### Exercise brief
With the pictures left out, retype exactly the lines below starting at the line that contains "N2→A trims a" and ending at the line that contains "L57→M beside target D17, L18, L19 and R21.".

[Data entries]
#####
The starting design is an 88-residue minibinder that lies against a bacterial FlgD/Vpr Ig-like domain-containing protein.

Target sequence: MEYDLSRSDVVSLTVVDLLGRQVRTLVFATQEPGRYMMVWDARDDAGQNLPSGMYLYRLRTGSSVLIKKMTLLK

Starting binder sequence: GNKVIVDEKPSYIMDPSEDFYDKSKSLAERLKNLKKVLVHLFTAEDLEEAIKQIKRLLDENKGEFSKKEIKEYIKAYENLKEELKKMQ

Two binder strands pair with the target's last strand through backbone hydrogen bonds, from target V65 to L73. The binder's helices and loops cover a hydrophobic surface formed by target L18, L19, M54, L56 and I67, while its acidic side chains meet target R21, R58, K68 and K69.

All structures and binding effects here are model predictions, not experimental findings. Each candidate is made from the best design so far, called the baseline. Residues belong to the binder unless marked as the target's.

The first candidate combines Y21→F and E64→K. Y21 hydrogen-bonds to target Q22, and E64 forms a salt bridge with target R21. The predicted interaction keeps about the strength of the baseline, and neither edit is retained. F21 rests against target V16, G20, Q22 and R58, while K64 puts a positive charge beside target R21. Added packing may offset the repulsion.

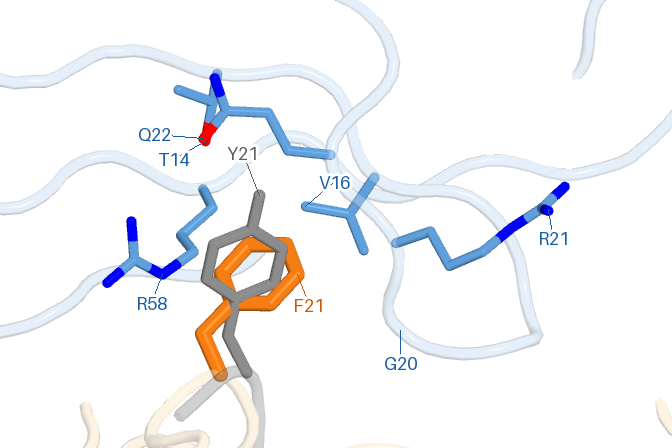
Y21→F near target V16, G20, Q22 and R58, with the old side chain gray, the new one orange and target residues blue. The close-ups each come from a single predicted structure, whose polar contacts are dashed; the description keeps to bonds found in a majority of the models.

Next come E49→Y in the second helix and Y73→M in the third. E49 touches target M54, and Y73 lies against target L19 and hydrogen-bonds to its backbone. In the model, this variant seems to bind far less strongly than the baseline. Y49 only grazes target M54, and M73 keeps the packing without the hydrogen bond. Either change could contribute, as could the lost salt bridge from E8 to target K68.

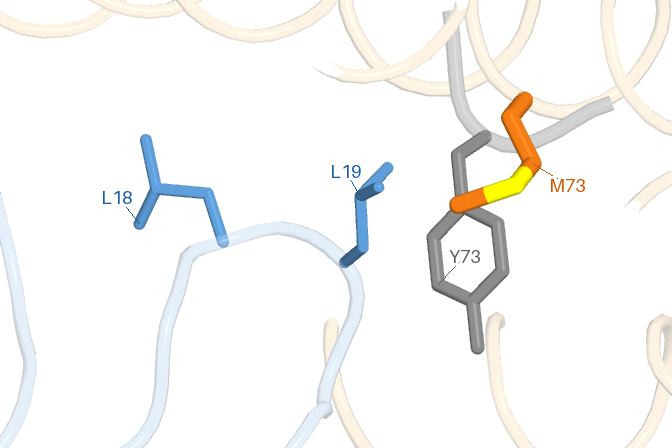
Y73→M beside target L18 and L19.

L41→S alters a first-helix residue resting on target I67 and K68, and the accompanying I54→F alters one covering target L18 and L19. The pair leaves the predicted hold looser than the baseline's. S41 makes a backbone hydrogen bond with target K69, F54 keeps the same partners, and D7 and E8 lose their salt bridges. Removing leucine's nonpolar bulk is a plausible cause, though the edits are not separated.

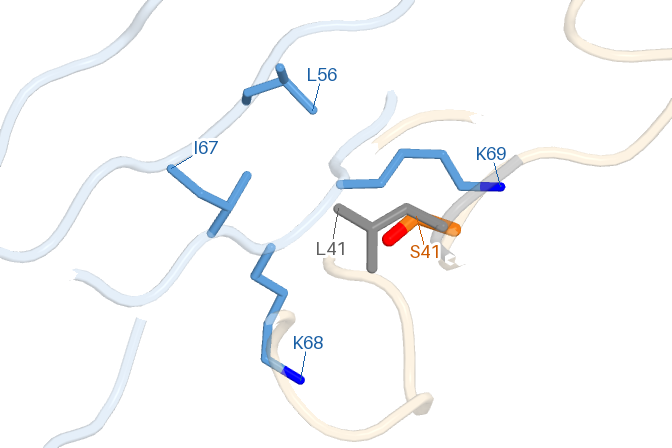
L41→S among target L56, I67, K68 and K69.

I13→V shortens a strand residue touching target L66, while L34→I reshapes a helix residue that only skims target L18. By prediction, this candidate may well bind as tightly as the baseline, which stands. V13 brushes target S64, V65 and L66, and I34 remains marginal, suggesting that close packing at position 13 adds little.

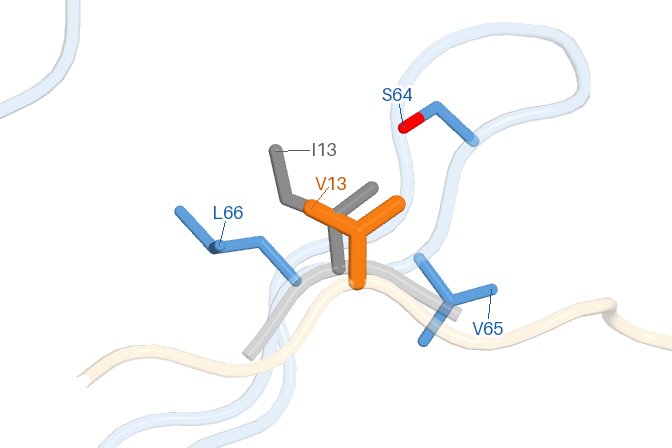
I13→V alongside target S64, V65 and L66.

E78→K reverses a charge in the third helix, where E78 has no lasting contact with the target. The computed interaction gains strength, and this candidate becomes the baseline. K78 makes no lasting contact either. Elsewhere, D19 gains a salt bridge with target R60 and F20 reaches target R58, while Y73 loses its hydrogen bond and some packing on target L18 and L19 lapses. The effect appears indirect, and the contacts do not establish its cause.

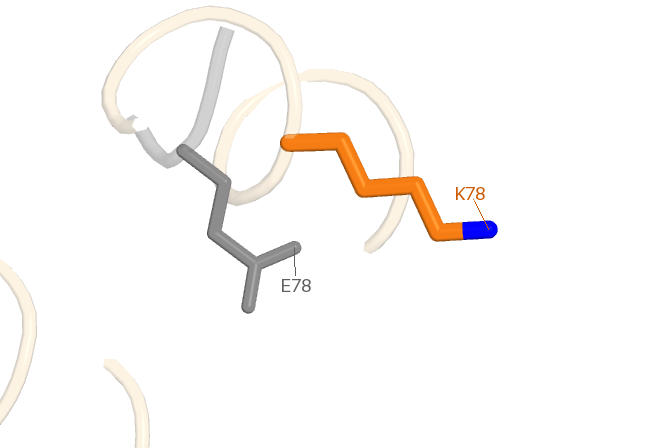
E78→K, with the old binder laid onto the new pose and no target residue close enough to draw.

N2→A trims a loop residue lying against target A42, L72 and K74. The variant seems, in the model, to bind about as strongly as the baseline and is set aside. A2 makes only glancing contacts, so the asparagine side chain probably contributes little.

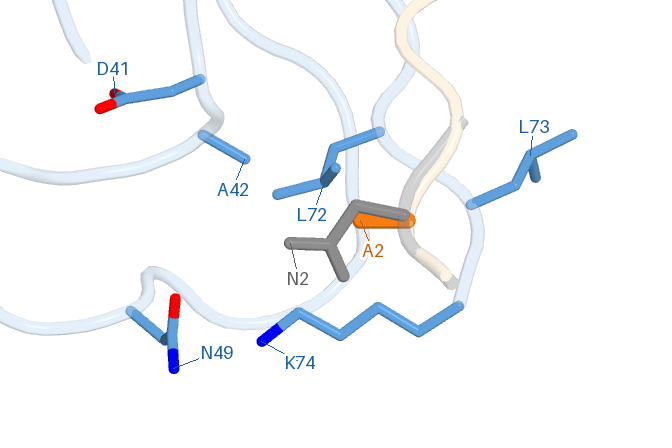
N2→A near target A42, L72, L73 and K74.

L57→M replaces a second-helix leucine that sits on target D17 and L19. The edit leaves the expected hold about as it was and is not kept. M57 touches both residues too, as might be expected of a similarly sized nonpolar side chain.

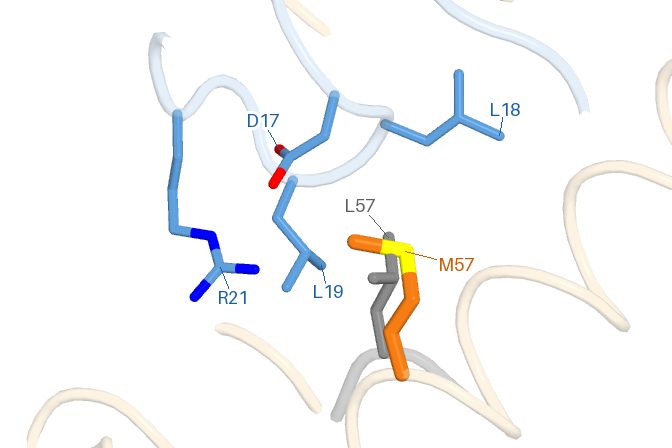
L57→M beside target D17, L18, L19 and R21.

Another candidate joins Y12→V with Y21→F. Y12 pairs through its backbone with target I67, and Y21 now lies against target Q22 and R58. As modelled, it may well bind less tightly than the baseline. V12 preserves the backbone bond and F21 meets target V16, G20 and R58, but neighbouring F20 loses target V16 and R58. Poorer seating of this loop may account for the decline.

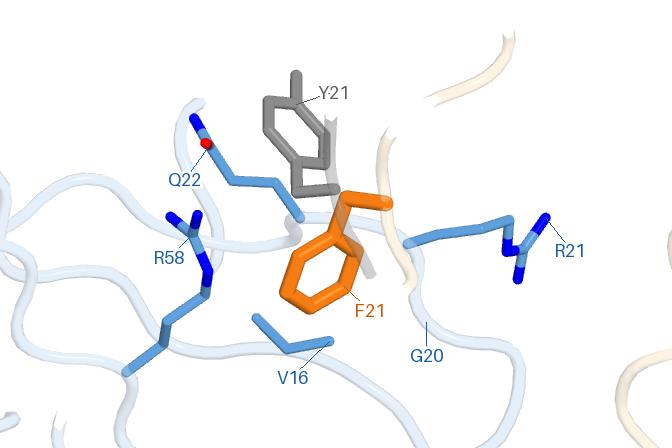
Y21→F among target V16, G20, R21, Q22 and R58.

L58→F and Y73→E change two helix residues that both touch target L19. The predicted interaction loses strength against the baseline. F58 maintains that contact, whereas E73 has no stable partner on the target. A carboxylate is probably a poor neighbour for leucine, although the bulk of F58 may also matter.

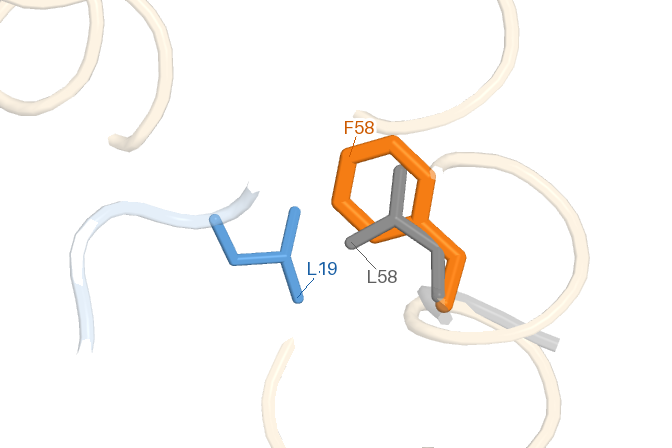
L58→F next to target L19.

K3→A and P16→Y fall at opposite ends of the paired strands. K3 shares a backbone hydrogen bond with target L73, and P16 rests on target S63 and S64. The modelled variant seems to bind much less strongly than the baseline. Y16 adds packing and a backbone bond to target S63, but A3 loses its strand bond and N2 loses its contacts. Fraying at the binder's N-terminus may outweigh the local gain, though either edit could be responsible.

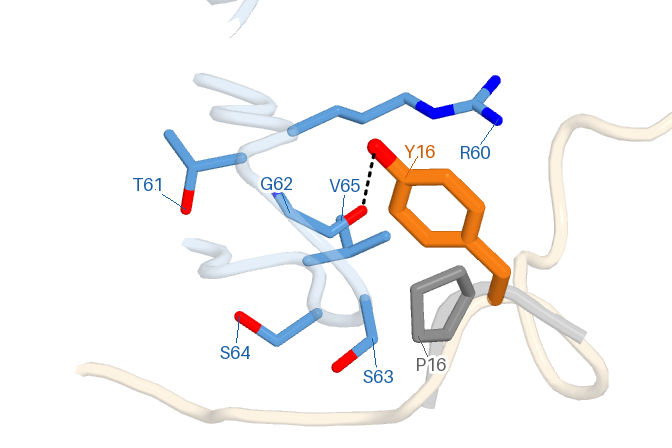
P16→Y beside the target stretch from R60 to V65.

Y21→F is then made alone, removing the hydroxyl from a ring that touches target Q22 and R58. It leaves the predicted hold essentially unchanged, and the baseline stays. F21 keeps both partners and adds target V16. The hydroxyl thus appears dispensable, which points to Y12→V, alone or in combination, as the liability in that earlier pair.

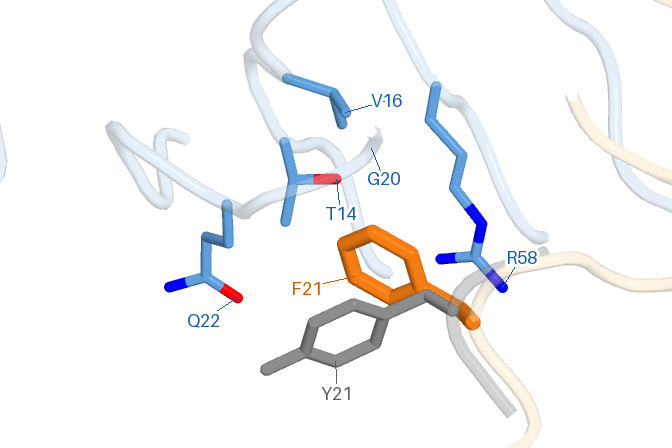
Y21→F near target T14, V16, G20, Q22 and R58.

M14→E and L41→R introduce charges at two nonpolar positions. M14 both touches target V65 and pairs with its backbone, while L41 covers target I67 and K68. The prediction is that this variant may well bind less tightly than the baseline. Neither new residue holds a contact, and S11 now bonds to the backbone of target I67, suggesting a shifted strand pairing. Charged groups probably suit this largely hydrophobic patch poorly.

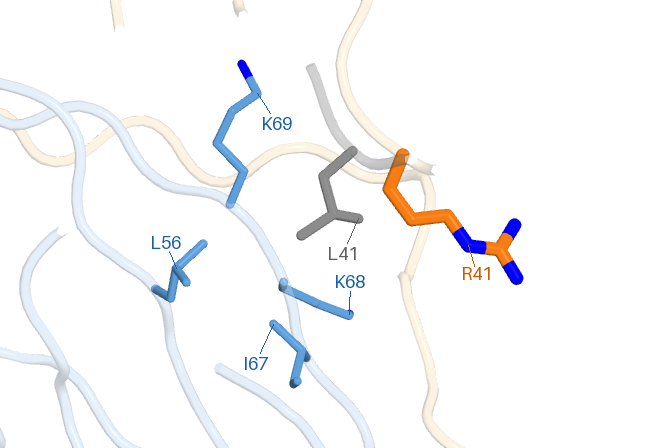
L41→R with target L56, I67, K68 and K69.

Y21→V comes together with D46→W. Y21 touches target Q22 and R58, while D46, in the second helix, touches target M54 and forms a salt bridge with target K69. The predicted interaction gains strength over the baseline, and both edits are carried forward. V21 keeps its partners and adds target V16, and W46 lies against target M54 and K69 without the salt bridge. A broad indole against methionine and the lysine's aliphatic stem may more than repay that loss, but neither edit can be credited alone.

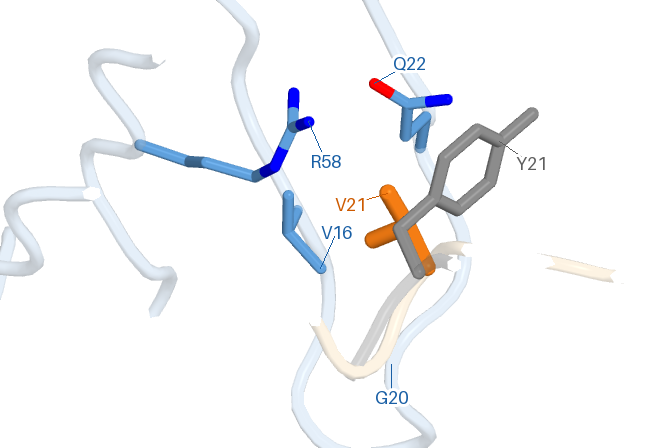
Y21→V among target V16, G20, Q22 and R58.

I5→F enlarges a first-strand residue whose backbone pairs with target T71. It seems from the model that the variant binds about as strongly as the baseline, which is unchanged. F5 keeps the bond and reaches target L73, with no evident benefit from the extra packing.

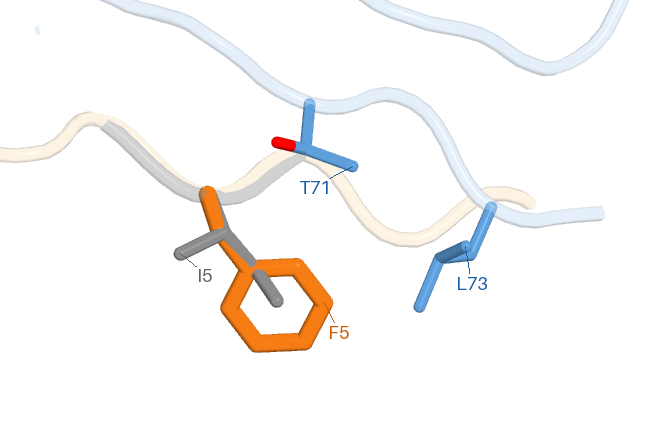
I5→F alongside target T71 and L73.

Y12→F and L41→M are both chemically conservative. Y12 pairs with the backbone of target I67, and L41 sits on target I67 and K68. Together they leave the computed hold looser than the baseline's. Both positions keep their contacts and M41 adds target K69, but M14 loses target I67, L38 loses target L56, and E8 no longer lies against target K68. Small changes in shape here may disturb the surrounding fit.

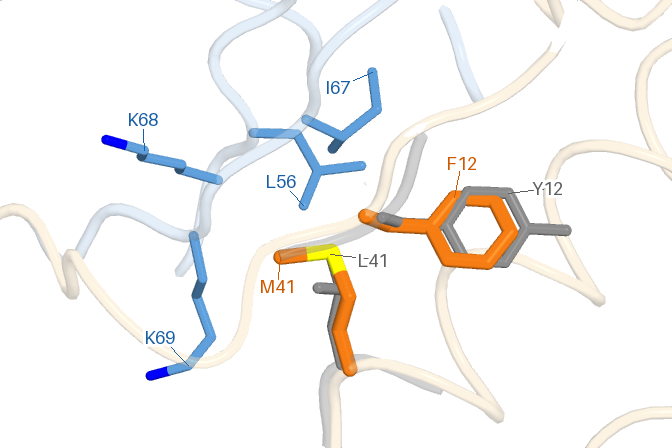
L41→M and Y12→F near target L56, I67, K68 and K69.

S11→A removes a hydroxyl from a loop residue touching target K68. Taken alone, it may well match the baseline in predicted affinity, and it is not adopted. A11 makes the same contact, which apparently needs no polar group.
#####
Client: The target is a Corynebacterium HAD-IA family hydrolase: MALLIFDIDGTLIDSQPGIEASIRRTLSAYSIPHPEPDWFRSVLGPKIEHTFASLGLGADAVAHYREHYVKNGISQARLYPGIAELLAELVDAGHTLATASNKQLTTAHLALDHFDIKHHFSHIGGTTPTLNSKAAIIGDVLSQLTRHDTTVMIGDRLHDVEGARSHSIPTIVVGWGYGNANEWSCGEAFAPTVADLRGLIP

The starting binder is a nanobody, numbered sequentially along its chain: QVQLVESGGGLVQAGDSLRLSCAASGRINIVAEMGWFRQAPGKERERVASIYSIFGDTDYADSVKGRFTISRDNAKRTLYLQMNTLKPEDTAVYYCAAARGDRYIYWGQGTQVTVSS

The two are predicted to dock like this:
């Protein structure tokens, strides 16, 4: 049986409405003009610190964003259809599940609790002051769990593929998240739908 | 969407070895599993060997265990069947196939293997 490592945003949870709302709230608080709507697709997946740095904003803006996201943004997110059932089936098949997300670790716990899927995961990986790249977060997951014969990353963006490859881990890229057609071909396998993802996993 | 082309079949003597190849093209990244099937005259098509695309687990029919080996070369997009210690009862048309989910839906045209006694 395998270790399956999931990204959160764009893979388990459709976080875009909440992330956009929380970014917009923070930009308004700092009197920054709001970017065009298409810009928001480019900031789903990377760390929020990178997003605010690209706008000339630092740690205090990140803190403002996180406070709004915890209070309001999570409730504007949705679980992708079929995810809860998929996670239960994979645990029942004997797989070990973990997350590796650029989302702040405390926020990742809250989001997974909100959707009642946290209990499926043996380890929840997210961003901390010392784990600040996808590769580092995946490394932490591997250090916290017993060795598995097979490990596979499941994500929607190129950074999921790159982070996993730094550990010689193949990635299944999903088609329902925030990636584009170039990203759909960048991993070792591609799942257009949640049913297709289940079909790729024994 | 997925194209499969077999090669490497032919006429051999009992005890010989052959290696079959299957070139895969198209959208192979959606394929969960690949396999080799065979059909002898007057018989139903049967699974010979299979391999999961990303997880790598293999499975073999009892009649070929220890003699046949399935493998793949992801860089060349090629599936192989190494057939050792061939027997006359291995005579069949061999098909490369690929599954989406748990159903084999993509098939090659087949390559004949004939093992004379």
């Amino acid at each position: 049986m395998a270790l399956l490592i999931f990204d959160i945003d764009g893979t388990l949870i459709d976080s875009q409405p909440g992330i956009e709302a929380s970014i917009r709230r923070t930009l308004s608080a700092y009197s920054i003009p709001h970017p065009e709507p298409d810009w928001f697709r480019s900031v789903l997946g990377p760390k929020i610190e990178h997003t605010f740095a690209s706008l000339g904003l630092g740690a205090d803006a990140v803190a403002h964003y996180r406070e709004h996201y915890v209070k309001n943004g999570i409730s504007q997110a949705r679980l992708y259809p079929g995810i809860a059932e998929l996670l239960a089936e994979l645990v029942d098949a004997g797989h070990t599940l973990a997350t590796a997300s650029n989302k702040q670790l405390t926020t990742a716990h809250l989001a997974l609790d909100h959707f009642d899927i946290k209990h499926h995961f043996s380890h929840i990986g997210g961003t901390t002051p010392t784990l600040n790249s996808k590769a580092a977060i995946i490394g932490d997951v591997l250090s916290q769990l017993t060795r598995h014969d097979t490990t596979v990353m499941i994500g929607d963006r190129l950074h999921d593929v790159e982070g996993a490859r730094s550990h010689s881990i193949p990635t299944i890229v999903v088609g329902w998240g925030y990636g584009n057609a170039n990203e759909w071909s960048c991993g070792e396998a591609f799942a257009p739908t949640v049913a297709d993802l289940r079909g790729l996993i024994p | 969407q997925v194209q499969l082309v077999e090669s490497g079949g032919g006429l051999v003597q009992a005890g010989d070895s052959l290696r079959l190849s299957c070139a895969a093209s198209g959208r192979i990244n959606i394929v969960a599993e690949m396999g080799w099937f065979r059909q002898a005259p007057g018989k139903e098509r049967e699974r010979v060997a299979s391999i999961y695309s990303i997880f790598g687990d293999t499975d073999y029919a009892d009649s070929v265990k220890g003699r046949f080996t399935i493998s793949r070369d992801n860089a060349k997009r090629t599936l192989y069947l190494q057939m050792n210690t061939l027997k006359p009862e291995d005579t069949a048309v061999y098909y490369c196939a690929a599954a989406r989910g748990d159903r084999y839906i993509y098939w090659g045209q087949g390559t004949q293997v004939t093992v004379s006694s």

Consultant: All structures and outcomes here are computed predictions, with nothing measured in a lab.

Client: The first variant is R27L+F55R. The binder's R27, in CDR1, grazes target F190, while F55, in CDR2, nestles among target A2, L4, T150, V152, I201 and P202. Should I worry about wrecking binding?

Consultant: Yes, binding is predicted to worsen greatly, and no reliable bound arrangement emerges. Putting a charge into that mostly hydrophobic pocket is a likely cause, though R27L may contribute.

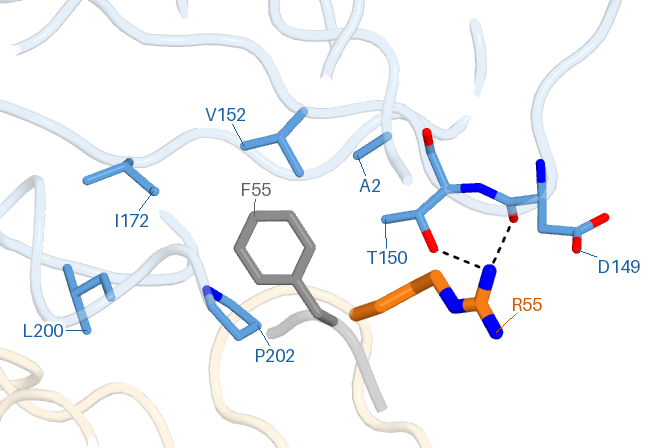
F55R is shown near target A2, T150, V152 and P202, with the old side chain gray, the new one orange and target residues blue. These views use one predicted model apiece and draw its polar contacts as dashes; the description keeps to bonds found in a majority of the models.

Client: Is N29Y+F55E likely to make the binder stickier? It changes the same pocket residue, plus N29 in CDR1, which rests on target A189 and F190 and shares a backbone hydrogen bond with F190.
#####
### Solved problem
N2→A trims a loop residue lying against target A42, L72 and K74. The variant seems, in the model, to bind about as strongly as the baseline and is set aside. A2 makes only glancing contacts, so the asparagine side chain probably contributes little.

N2→A near target A42, L72, L73 and K74.

L57→M replaces a second-helix leucine that sits on target D17 and L19. The edit leaves the expected hold about as it was and is not kept. M57 touches both residues too, as might be expected of a similarly sized nonpolar side chain.

L57→M beside target D17, L18, L19 and R21.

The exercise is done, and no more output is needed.